In 2012, Craig MacLean, a British track cyclist and Olympic silver medalist was the sighted pilot for Anthony Kappes as they won gold in the 2012 Paralympic Games. For the first time in those games, the sighted guides of blind athletes were also awarded medals, and MacLean, although not himself disabled, became only the second athlete to win medals in both the Olympic and Paralympic Games.

As the Paralympic Games have gained prestige and benefited from funding and specifically with the decision to allow able bodied 'guides' to win medals, especially when competing with blind athletes, the cross-over from Olympics to Paralympics has become a more common route for elite Olympic athletes as their careers in able-bodied sport have wound down.
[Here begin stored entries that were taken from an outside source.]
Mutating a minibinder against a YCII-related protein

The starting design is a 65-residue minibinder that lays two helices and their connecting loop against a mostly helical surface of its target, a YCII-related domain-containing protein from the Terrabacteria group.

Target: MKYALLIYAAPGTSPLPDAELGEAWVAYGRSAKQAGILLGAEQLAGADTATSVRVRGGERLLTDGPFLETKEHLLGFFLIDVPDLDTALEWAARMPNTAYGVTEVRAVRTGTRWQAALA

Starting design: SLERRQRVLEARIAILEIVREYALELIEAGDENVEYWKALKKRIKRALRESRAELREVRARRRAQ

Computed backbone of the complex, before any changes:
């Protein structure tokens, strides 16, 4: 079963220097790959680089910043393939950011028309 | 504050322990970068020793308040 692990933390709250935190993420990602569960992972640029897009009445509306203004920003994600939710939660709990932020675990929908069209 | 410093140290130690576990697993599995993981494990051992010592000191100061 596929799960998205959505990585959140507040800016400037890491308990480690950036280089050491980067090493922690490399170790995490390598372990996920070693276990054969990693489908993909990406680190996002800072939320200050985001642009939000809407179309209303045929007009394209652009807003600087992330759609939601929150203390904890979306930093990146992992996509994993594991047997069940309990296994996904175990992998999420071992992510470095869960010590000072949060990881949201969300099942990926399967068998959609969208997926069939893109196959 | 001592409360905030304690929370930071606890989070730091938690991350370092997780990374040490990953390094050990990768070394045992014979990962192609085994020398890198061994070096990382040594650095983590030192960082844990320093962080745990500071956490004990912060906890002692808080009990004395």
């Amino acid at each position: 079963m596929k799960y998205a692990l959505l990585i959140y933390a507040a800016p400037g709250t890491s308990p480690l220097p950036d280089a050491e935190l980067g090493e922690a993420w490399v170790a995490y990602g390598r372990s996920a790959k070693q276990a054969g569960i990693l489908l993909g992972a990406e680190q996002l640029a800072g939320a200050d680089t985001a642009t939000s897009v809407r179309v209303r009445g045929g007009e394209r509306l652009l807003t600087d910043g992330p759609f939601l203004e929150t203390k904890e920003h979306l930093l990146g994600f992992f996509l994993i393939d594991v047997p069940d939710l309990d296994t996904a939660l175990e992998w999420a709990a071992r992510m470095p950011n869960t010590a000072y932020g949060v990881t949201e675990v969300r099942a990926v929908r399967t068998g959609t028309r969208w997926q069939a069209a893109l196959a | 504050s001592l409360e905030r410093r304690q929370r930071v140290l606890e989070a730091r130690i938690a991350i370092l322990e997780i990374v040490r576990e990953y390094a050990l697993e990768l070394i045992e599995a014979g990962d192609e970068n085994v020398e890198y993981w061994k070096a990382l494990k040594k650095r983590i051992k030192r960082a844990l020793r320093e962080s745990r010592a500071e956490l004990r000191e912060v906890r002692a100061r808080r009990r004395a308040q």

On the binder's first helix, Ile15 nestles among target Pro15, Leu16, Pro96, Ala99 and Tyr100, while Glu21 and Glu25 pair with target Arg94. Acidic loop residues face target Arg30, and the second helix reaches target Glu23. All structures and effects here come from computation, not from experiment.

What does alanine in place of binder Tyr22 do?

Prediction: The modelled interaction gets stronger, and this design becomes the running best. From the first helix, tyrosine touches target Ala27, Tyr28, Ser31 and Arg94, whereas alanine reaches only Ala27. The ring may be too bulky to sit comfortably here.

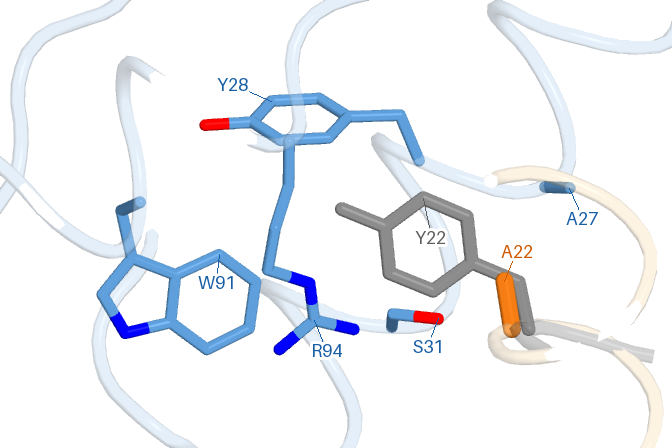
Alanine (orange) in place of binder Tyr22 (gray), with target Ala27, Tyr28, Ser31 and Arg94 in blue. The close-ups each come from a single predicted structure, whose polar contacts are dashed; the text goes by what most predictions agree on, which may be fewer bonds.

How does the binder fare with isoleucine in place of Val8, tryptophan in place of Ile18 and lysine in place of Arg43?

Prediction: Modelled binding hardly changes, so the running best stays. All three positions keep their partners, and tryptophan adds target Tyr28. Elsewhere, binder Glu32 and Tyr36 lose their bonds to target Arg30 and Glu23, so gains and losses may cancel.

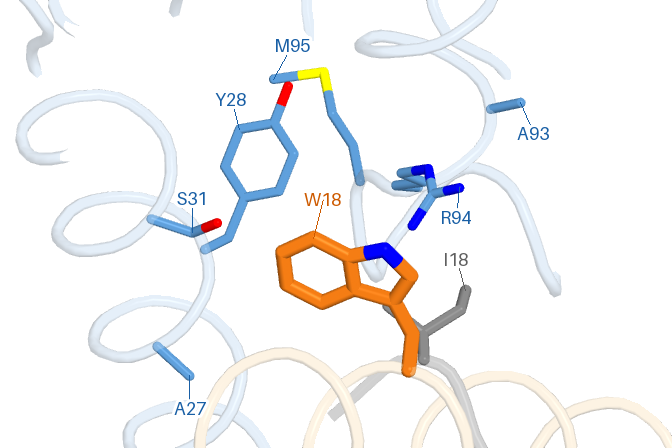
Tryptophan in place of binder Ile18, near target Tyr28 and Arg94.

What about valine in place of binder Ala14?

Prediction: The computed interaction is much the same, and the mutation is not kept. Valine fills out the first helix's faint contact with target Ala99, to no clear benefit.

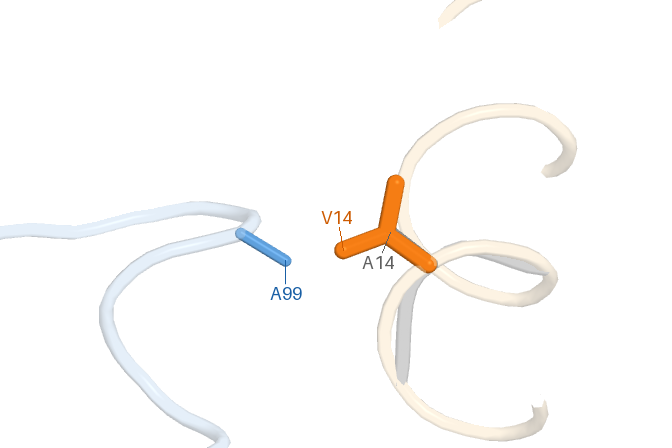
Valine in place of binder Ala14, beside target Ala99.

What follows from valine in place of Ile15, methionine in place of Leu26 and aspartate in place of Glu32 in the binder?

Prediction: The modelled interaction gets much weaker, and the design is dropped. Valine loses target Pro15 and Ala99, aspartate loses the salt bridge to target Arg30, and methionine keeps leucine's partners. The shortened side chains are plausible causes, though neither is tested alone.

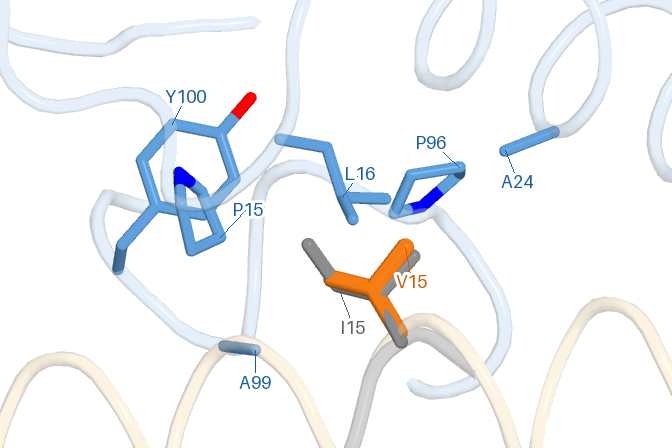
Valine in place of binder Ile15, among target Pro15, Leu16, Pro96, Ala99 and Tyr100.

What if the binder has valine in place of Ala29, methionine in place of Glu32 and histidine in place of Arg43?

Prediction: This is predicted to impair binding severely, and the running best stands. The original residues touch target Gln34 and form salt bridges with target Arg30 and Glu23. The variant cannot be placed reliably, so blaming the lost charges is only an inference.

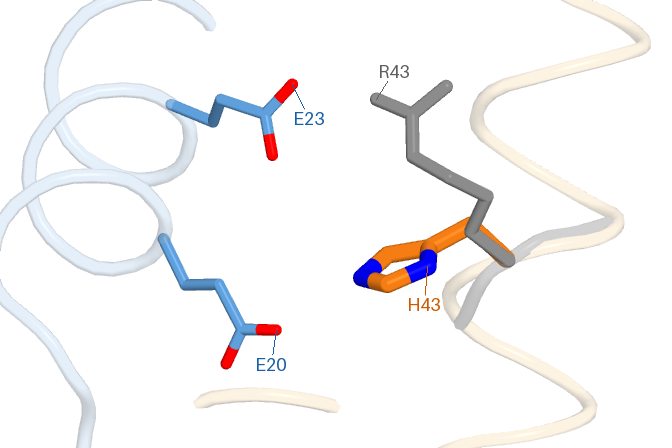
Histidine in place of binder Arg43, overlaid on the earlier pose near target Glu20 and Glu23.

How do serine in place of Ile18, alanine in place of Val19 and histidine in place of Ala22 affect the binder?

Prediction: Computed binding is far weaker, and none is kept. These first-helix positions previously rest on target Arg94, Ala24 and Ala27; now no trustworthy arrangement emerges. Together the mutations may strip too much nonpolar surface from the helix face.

At the 2020 Summer Paralympics, three of the top four 'pilots' in the Men's individual pursuit for blind athletes were former elite level track cyclists in their own right, with four time 'Kilo' World Champion Francois Pervis of France becoming the third athlete to win both Olympic and Paralympic medals, as sighted 'pilot' for 'stoker' Raphael Beaugillet.

Emil Jönsson Haag won two Olympic medals in cross-country skiing in 2014. In 2022, he won three Paralympic medals as sighted guide for Zebastian Modin, also in cross-country skiing

==Sighted guides==
There are sighted guides, such as Robin McKeever and Craig MacLean who have participated in both the Olympic and Paralympic Games. MacLean won a silver medal in the team sprint at the 2000 Olympic Games and a gold medal as a tandem pilot in the tandem sprint at the 2012 Paralympic Games.

==Olympic wheelchair races==
From 1984 to 2004, numerous athletes competed in wheelchair racing at the Olympics. Medals were not awarded and the contests were incorporated into the Olympics athletics programme as demonstration events only. Wheelchair competitors in these races are not typically considered to have competed in the Olympics programme proper, as they were neither medal events nor incorporated able-bodied athletes.